第一章 李长之人格论批评的发展历程及其思想渊源

一 李长之人格论批评的发展演进

李长之(1910—1978),山东利津人,原名李长植。李长之的父亲是一名秀才,母亲上过女子师范,这使年幼的李长之受到良好的家庭教育。李长之初中时幸遇国文教师张次山,他本人曾深情地回忆到:

(张先生)虽然在读经命下而讲《大学》、《中庸》,却是与一般人不同的,一般人其实并不看重这些东西,只为的应付上面的公事罢了,……张先生却不是的,他是从心里觉得这些东西有价值,虽然用了新的眼光。……我很信仰他,他讲的话我差不多都格外记出。(1)

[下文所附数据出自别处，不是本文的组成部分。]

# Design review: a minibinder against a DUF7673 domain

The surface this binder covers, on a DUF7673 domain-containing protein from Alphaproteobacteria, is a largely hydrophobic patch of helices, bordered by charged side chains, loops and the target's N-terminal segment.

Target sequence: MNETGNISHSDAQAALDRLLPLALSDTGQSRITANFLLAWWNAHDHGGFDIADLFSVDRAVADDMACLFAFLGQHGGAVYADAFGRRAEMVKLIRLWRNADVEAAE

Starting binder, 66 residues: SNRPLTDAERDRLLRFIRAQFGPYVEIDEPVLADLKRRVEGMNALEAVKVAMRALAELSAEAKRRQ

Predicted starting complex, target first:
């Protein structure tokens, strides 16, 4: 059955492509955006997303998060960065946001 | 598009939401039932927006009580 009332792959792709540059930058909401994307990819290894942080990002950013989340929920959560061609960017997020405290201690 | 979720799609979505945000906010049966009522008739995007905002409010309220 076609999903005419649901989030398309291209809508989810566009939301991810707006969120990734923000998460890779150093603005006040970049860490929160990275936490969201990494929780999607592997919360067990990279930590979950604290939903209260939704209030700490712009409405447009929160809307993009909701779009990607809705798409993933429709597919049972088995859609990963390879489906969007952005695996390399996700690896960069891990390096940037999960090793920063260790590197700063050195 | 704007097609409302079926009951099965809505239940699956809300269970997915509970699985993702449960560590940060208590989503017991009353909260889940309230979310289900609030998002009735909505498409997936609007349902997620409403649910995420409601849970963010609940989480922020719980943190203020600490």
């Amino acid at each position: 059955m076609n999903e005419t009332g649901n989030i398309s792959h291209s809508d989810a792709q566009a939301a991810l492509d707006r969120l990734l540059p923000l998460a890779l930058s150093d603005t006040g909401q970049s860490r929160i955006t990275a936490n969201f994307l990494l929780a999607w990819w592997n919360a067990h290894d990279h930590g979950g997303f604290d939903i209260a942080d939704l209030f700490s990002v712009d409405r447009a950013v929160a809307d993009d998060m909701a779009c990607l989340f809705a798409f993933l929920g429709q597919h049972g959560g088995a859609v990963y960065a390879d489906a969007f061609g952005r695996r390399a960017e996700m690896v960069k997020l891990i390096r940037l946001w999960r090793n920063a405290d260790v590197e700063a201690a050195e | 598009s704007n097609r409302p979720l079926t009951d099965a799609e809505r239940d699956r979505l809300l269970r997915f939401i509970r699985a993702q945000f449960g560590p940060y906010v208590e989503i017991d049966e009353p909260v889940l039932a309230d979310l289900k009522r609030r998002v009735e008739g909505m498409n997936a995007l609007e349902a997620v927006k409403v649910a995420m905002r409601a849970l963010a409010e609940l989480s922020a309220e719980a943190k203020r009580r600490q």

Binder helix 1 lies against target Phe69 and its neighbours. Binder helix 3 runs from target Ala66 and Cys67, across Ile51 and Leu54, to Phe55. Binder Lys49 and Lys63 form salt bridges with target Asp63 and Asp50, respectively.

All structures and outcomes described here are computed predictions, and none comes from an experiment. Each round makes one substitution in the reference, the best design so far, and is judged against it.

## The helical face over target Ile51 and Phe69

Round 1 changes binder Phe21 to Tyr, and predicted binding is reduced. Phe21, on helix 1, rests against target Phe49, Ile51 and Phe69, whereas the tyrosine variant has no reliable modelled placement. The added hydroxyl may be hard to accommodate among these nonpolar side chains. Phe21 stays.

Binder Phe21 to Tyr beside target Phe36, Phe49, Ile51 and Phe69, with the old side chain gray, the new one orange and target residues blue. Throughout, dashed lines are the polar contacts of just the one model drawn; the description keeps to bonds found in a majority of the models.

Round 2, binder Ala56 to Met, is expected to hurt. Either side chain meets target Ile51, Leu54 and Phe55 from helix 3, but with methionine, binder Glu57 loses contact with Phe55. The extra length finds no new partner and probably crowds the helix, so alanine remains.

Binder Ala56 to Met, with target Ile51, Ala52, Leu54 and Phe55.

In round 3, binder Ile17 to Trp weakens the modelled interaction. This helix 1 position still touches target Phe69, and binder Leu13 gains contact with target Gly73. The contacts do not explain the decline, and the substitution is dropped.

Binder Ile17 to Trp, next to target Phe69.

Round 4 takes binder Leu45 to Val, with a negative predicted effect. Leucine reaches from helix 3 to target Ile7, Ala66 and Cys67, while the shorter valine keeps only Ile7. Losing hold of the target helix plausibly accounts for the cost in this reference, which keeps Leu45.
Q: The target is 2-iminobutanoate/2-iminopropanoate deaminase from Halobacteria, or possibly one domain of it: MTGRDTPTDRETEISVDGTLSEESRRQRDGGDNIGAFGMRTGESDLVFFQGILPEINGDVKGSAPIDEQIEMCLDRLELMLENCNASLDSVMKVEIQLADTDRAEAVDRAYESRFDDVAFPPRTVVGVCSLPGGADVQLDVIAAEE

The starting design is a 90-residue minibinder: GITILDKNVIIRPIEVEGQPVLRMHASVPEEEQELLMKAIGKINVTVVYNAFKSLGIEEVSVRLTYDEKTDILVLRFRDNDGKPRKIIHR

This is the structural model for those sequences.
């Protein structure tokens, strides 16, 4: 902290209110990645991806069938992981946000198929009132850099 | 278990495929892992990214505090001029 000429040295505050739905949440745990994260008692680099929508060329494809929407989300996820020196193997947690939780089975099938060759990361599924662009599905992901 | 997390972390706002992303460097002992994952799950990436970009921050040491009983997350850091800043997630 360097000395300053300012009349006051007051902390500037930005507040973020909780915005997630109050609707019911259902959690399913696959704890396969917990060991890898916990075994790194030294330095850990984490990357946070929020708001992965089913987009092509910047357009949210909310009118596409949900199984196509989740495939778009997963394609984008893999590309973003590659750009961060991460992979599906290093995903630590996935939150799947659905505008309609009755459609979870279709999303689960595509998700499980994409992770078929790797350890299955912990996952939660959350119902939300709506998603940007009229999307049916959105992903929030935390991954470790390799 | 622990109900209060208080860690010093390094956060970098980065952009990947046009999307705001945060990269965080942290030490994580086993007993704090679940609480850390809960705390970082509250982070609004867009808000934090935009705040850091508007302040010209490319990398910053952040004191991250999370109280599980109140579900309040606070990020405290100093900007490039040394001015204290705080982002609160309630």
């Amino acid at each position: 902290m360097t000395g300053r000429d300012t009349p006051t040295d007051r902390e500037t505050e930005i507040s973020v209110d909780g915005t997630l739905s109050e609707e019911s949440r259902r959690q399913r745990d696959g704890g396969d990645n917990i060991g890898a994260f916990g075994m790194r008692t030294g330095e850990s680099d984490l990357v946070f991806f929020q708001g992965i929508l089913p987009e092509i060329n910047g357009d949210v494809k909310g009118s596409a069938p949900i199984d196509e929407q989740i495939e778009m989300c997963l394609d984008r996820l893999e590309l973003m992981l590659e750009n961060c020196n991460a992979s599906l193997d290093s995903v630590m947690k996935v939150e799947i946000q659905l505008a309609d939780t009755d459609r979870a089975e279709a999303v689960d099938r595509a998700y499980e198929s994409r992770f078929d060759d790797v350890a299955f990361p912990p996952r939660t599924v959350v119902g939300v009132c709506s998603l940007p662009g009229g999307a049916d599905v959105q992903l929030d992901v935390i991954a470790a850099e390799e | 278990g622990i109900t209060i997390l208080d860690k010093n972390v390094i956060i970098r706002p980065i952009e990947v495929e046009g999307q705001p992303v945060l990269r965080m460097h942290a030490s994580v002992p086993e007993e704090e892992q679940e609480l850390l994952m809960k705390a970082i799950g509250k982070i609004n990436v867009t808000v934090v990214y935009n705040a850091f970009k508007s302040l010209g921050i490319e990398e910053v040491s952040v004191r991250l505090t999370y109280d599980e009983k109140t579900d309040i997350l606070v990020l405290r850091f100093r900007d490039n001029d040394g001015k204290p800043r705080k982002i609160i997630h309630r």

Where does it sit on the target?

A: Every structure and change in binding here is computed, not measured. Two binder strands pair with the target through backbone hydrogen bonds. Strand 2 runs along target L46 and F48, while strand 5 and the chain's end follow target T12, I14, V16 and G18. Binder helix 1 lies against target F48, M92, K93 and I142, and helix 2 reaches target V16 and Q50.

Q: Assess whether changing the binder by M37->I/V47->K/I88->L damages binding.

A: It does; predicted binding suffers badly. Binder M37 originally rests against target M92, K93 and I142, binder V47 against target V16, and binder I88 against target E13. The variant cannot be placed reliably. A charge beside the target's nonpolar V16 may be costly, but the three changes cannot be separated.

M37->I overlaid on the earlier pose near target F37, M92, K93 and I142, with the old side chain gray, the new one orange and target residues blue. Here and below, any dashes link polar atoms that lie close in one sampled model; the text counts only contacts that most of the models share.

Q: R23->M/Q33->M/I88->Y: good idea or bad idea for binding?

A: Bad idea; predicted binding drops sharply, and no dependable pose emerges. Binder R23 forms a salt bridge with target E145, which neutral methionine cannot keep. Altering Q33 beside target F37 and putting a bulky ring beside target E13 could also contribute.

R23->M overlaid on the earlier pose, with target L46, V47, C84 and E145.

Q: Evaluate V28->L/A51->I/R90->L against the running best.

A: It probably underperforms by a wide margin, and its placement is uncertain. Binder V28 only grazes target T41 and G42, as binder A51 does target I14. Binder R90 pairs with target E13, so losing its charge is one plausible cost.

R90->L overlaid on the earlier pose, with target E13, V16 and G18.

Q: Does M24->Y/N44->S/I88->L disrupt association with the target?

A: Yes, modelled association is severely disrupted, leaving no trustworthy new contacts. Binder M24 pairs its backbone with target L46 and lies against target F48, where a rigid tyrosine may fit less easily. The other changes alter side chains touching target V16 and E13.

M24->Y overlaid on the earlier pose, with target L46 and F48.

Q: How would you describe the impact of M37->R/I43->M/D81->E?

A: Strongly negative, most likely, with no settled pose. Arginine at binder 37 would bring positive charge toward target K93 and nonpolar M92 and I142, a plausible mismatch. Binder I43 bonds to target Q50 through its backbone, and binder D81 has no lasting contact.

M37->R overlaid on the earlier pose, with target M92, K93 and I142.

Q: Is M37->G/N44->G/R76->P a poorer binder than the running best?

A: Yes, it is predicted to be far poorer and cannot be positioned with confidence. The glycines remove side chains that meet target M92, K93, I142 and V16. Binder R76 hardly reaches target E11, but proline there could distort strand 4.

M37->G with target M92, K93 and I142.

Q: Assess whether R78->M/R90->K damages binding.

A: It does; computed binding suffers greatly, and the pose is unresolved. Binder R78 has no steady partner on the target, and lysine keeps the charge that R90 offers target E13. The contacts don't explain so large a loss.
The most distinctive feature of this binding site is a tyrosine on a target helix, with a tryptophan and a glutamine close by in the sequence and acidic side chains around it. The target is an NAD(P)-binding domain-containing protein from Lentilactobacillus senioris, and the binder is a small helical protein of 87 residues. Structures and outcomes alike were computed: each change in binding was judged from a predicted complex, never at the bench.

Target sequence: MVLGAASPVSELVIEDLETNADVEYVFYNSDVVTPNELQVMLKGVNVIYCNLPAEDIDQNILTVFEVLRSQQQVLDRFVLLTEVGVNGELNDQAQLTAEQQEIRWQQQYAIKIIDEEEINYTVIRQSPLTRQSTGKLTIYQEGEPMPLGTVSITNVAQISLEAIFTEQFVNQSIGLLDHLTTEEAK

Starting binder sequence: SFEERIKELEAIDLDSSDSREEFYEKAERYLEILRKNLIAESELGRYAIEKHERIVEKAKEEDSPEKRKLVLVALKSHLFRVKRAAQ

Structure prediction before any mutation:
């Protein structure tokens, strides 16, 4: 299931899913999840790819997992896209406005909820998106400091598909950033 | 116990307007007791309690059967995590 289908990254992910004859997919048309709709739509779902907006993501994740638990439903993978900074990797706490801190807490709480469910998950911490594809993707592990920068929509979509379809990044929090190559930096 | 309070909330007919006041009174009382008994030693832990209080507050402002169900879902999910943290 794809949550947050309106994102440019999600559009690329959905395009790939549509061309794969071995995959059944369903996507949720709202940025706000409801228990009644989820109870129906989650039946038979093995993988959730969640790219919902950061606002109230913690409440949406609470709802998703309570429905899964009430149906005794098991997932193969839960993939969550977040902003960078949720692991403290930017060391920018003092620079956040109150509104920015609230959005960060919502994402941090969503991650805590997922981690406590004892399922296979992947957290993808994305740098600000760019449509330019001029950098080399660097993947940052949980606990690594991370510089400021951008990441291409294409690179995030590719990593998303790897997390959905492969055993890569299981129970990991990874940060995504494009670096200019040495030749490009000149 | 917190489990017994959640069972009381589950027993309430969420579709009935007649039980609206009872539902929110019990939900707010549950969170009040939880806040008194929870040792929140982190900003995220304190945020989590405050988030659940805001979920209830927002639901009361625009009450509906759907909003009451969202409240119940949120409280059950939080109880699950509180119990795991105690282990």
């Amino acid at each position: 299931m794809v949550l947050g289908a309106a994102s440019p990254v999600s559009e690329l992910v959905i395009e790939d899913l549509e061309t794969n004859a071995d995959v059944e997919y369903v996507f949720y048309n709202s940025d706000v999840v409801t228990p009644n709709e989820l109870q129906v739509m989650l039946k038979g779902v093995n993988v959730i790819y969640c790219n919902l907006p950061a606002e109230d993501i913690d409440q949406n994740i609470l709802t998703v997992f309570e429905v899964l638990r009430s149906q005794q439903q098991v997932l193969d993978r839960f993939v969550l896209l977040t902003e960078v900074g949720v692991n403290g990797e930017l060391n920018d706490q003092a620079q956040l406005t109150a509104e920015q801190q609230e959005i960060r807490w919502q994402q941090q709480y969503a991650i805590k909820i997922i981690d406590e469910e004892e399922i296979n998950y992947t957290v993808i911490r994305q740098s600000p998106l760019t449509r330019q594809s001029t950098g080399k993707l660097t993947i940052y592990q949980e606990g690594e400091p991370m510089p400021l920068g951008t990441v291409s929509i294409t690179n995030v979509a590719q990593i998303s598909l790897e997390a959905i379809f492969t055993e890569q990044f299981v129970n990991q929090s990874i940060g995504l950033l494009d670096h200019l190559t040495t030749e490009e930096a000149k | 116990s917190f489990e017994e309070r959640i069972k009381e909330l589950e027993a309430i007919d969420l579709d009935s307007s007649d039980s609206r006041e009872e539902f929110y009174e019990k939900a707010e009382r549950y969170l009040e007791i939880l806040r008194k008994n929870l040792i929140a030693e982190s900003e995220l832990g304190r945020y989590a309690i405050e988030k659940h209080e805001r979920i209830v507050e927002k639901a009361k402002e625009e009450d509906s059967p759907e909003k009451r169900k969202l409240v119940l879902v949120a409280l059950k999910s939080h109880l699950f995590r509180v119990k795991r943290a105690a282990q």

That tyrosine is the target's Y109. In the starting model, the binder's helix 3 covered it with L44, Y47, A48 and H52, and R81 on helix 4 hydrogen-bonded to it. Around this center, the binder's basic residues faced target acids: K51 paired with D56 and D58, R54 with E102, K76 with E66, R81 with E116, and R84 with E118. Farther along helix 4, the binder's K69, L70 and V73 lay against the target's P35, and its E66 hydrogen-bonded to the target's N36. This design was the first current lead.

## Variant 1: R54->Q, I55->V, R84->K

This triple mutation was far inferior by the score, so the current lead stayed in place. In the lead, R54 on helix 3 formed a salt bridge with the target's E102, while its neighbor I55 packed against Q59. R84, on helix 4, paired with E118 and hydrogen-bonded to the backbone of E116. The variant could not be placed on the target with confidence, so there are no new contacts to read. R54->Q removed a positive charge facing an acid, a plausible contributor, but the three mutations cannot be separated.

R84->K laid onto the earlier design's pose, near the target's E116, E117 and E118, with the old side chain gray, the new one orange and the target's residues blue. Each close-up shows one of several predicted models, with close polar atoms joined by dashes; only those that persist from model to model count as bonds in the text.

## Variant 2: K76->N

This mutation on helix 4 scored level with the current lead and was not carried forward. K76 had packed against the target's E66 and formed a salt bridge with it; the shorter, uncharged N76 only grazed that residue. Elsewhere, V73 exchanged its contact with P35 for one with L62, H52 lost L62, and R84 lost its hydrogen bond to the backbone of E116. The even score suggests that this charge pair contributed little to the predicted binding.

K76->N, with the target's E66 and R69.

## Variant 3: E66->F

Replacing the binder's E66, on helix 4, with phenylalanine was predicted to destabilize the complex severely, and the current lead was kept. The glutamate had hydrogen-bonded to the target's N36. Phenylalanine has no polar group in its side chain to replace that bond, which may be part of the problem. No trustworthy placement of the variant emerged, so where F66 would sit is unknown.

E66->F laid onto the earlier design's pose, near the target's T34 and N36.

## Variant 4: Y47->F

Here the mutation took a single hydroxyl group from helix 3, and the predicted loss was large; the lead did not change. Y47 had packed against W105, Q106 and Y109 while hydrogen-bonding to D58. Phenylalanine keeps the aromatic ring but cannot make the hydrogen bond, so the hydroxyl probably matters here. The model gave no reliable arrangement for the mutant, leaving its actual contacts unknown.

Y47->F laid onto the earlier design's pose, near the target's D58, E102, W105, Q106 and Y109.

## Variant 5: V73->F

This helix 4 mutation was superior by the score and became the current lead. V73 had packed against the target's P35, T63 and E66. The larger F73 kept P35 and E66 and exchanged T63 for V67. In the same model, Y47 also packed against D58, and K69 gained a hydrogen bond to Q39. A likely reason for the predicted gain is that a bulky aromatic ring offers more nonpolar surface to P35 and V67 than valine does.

张次山究竟用怎样的新眼光打量儒家经典,他又讲了哪些令李长之难忘的话,我们今天已不得而知,但有一点是肯定的,他启发了李长之对于中国固有学问和传统的兴趣。李长之还表白说:“我起初理想的人物是曾文正公,顾亭林,黄梨州,以后却索性要作孔子。”(2)当然,李长之没做成孔子,但他日后写《迎中国的文艺复兴》时十分虔诚地以孔子理想人格作为精神偶像,应当说与他少时这段读书经历不无关系。

李长之天资聪颖,12岁即开始写作生涯。他最初的诗作发表在1922年的《儿童世界》上,编者为郑振铎。李长之所作诗如下:“哗啦哗啦的雨声/惊醒了可爱的小雀/欢喜了青蓝的小草花/那时睡梦中的人/还没醒来。”(3)李长之的这首短诗生动体现出一个孩子对自然、对生命的礼赞之情和一颗敏感的体验之心。李长之在少年时代就已萌动的诗情从未泯灭。12年后,北平文学批评社出版了他的诗集《夜宴》。更为重要的是,一旦李长之投身文学批评,诗性体验自然会在其批评活动中占据一个基础性的位置。

在李长之那里,情感与识力,感受与洞察并行不悖才是理想的文学批评家。确实,要做大批评家,没有深厚的哲学、美学理论基础谈何容易。1931年,李长之入清华大学生物系学习,1933年春转入哲学系,他志趣转变的关键,是经好友季羡林介绍结识了北京大学德文系的杨丙辰先生。李长之亲切地回忆到:

就因为一个夏天,在杨先生那里玩,他指给康德的书看,到现在我还记得那意思,是康德论到壮美,康德说所谓伟大感者,是使一切别的对象比起来都感到渺小的感觉。我觉得康德太妙了,由于我的性格,我对什么不能平淡,我马上热烈地爱康德,又从而爱哲学了。事后杨先生还告诉别人说,是他把我引坏了,不好好地干自然科学,而胡闹起来了,当然,这是笑话。我之从事批评,毅然决然,认清着一条大路走,也是他的指示。(4)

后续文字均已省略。